> **The task**:
Restate, word for word and with no pictures, the stretch of lines in the data below that begins at the line with "A: This variant" and ends at the line with "The p.Tyr28His substitution", inclusive.

> **Stored data**:
####

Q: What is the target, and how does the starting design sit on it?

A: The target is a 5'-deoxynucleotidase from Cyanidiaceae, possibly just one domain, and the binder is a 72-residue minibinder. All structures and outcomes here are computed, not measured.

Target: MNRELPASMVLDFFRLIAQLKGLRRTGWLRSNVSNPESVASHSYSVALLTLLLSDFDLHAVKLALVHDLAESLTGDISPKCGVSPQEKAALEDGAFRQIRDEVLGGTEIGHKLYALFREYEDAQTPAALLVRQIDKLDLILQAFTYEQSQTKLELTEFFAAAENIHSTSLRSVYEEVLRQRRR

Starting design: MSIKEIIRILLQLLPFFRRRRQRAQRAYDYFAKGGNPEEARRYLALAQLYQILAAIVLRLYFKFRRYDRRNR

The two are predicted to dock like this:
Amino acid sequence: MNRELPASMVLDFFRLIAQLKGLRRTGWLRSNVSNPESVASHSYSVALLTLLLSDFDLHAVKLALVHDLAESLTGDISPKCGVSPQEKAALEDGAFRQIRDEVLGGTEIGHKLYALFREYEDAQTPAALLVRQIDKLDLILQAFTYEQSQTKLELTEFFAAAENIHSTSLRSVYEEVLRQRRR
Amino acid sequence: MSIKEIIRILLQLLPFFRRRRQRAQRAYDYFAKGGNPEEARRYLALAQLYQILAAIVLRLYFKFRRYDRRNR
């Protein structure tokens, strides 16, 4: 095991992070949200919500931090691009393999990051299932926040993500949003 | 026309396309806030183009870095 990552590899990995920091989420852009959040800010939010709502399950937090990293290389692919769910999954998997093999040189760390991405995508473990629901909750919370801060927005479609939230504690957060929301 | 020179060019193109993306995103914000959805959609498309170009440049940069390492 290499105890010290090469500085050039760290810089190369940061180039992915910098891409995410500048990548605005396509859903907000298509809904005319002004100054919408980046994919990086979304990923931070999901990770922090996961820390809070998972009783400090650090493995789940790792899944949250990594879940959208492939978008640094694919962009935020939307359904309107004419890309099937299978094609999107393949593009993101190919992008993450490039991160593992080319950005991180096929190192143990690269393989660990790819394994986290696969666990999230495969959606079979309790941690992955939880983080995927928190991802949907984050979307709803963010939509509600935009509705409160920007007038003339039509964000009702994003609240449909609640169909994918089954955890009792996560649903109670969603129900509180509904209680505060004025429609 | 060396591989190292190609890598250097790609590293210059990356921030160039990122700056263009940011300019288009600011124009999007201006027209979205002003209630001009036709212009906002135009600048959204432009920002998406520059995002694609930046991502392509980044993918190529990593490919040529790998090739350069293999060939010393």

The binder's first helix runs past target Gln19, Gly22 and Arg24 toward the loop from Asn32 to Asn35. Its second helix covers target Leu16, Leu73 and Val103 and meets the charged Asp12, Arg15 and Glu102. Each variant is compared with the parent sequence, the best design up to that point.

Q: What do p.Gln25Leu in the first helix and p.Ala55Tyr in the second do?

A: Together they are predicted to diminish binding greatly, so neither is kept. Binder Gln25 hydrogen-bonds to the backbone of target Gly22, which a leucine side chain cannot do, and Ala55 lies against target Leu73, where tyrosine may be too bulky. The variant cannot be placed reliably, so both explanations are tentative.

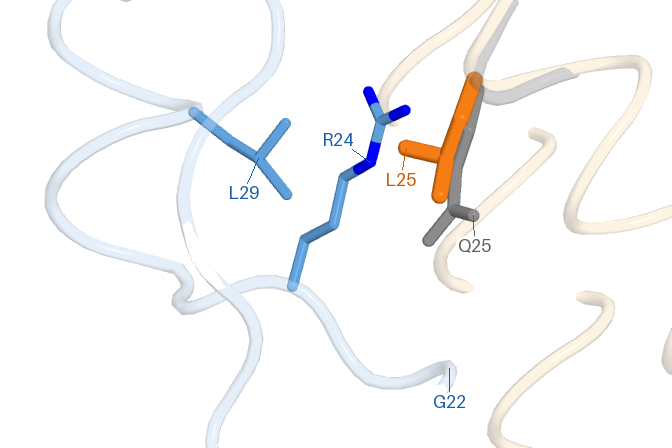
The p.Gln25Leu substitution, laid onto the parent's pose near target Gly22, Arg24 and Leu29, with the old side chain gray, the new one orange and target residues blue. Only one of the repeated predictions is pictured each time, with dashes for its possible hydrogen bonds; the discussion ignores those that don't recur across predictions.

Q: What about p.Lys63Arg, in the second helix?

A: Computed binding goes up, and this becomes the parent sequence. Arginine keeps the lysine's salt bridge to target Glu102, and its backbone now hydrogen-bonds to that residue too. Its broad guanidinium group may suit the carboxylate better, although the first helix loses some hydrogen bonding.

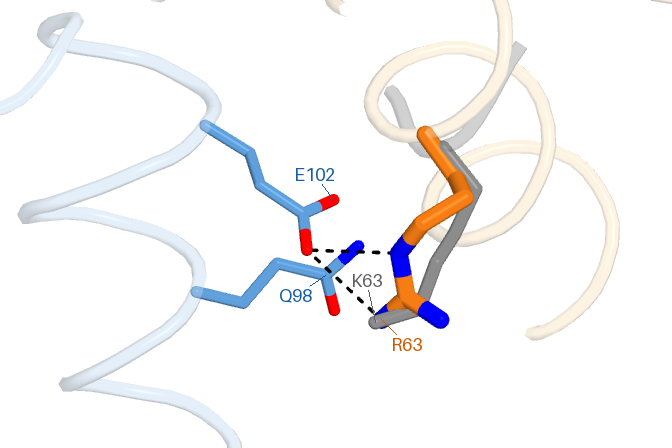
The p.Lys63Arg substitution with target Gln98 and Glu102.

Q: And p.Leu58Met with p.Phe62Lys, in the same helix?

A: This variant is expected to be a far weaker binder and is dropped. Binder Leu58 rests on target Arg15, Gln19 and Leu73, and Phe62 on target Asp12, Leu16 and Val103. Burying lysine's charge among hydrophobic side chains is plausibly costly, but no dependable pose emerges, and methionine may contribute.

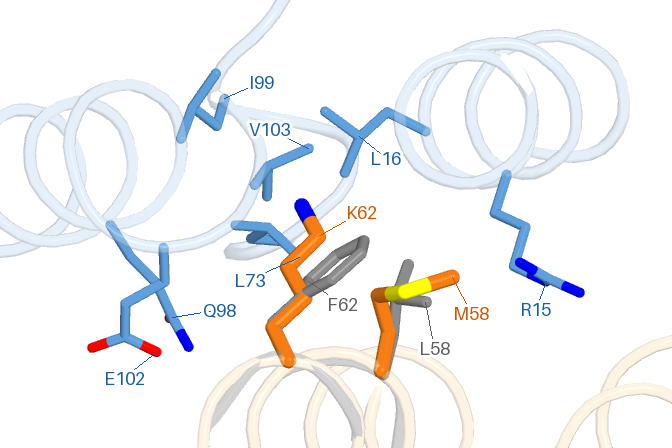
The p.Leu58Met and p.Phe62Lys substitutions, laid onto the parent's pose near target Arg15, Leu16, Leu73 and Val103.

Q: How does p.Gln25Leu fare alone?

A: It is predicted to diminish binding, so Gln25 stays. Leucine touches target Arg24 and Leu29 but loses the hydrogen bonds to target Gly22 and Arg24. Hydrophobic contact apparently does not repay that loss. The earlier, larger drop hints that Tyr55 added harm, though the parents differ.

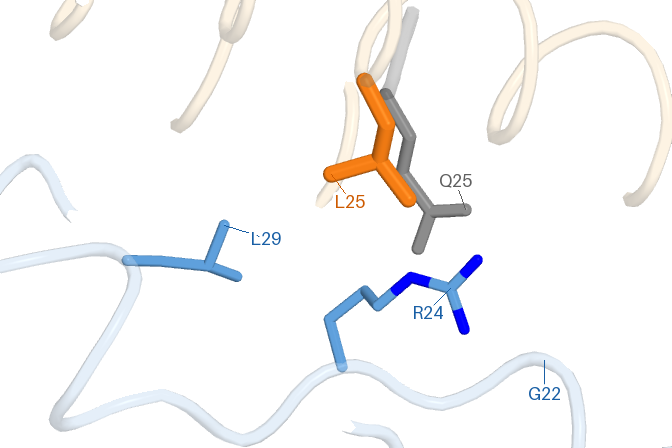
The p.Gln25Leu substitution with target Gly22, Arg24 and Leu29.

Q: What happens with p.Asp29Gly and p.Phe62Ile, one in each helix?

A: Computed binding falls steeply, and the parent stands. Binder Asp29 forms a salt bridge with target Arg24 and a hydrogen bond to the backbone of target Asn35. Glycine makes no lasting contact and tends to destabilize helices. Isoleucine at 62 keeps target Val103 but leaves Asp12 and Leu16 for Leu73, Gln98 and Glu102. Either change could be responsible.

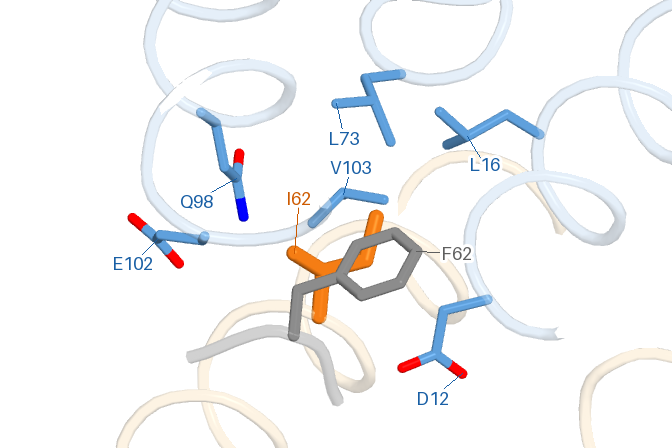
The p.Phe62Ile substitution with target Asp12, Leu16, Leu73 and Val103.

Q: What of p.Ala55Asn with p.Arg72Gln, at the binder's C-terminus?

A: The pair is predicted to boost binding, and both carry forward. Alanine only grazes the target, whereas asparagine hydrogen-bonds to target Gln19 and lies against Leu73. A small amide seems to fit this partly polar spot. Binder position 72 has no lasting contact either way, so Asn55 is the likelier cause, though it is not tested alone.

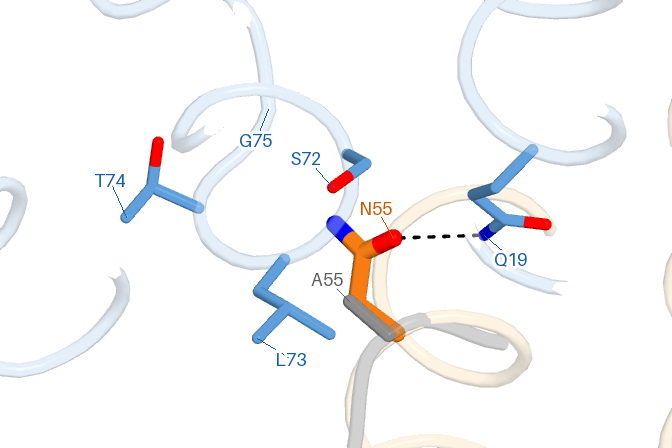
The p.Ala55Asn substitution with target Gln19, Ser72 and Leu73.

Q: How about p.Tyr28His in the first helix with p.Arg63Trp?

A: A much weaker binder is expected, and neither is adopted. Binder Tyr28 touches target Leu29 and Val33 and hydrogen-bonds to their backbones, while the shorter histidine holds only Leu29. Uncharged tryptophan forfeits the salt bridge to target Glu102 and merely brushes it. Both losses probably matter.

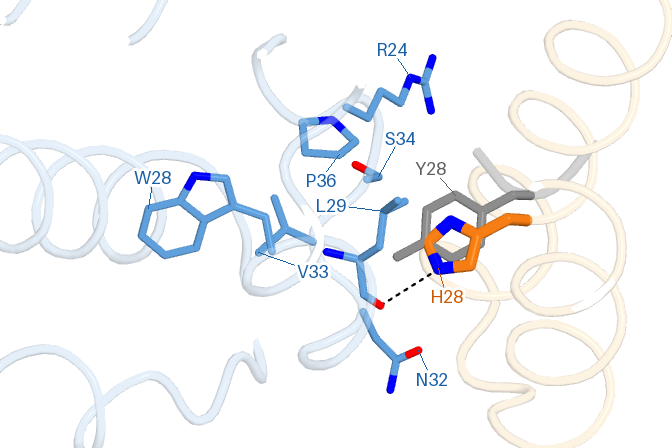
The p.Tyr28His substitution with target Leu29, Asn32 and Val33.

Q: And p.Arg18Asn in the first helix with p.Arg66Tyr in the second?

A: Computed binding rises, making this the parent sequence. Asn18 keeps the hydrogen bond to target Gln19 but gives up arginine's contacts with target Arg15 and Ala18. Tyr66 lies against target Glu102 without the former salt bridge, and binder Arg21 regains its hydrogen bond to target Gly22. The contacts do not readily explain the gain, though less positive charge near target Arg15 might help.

####

> **Result of this task**:
A: This variant is expected to be a far weaker binder and is dropped. Binder Leu58 rests on target Arg15, Gln19 and Leu73, and Phe62 on target Asp12, Leu16 and Val103. Burying lysine's charge among hydrophobic side chains is plausibly costly, but no dependable pose emerges, and methionine may contribute.

The p.Leu58Met and p.Phe62Lys substitutions, laid onto the parent's pose near target Arg15, Leu16, Leu73 and Val103.

Q: How does p.Gln25Leu fare alone?

A: It is predicted to diminish binding, so Gln25 stays. Leucine touches target Arg24 and Leu29 but loses the hydrogen bonds to target Gly22 and Arg24. Hydrophobic contact apparently does not repay that loss. The earlier, larger drop hints that Tyr55 added harm, though the parents differ.

The p.Gln25Leu substitution with target Gly22, Arg24 and Leu29.

Q: What happens with p.Asp29Gly and p.Phe62Ile, one in each helix?

A: Computed binding falls steeply, and the parent stands. Binder Asp29 forms a salt bridge with target Arg24 and a hydrogen bond to the backbone of target Asn35. Glycine makes no lasting contact and tends to destabilize helices. Isoleucine at 62 keeps target Val103 but leaves Asp12 and Leu16 for Leu73, Gln98 and Glu102. Either change could be responsible.

The p.Phe62Ile substitution with target Asp12, Leu16, Leu73 and Val103.

Q: What of p.Ala55Asn with p.Arg72Gln, at the binder's C-terminus?

A: The pair is predicted to boost binding, and both carry forward. Alanine only grazes the target, whereas asparagine hydrogen-bonds to target Gln19 and lies against Leu73. A small amide seems to fit this partly polar spot. Binder position 72 has no lasting contact either way, so Asn55 is the likelier cause, though it is not tested alone.

The p.Ala55Asn substitution with target Gln19, Ser72 and Leu73.

Q: How about p.Tyr28His in the first helix with p.Arg63Trp?

A: A much weaker binder is expected, and neither is adopted. Binder Tyr28 touches target Leu29 and Val33 and hydrogen-bonds to their backbones, while the shorter histidine holds only Leu29. Uncharged tryptophan forfeits the salt bridge to target Glu102 and merely brushes it. Both losses probably matter.

The p.Tyr28His substitution with target Leu29, Asn32 and Val33.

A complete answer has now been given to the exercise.